Listed entries
———
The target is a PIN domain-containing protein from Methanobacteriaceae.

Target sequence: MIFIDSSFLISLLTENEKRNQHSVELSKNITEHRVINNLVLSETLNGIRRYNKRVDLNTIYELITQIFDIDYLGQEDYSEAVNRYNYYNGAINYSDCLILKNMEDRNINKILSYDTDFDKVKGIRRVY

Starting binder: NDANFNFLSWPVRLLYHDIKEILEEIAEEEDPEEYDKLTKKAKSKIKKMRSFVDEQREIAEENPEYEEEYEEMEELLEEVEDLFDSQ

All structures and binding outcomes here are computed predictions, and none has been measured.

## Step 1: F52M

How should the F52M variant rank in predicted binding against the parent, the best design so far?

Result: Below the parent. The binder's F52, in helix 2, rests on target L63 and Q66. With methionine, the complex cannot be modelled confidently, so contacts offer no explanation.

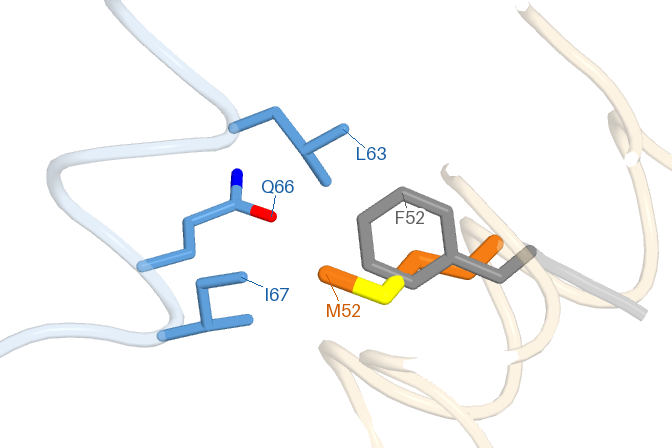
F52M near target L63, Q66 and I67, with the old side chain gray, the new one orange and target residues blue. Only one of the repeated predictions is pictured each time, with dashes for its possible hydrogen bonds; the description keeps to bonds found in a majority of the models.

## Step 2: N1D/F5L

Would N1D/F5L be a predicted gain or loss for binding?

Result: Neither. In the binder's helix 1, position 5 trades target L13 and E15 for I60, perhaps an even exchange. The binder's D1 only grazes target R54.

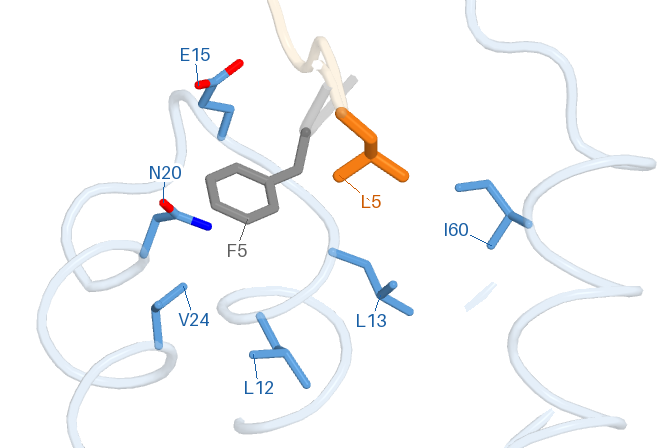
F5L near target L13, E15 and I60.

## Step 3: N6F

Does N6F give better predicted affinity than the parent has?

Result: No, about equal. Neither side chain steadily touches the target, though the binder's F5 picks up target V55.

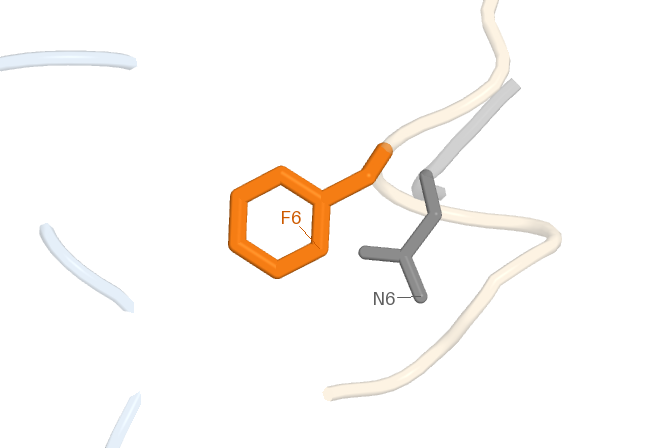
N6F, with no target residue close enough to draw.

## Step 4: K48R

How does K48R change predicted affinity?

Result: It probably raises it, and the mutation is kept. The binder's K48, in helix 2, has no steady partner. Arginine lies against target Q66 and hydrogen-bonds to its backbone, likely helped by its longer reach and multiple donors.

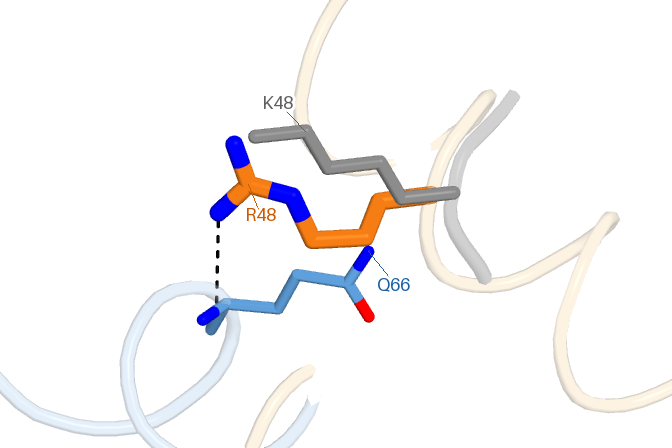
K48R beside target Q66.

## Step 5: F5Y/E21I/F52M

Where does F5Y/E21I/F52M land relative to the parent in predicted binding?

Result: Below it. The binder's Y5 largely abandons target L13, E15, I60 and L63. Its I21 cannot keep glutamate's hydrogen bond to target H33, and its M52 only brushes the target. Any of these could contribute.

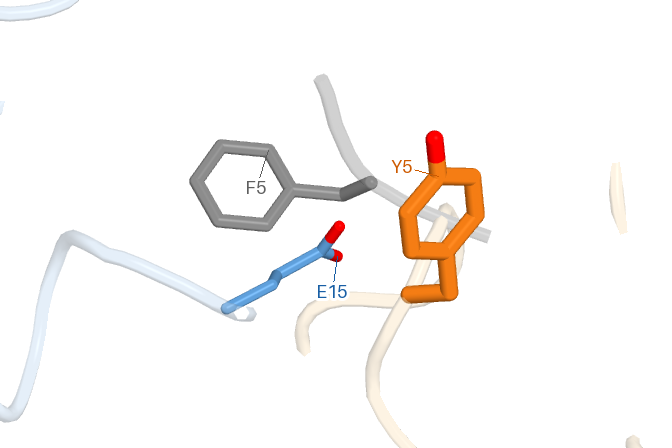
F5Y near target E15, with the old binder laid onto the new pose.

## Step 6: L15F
———
Instructions for the task
Go through the material above, and wherever a line contains the string "near", return it.

Reply to the task
F52M near target L63, Q66 and I67, with the old side chain gray, the new one orange and target residues blue. Only one of the repeated predictions is pictured each time, with dashes for its possible hydrogen bonds; the description keeps to bonds found in a majority of the models.
F5L near target L13, E15 and I60.
F5Y near target E15, with the old binder laid onto the new pose.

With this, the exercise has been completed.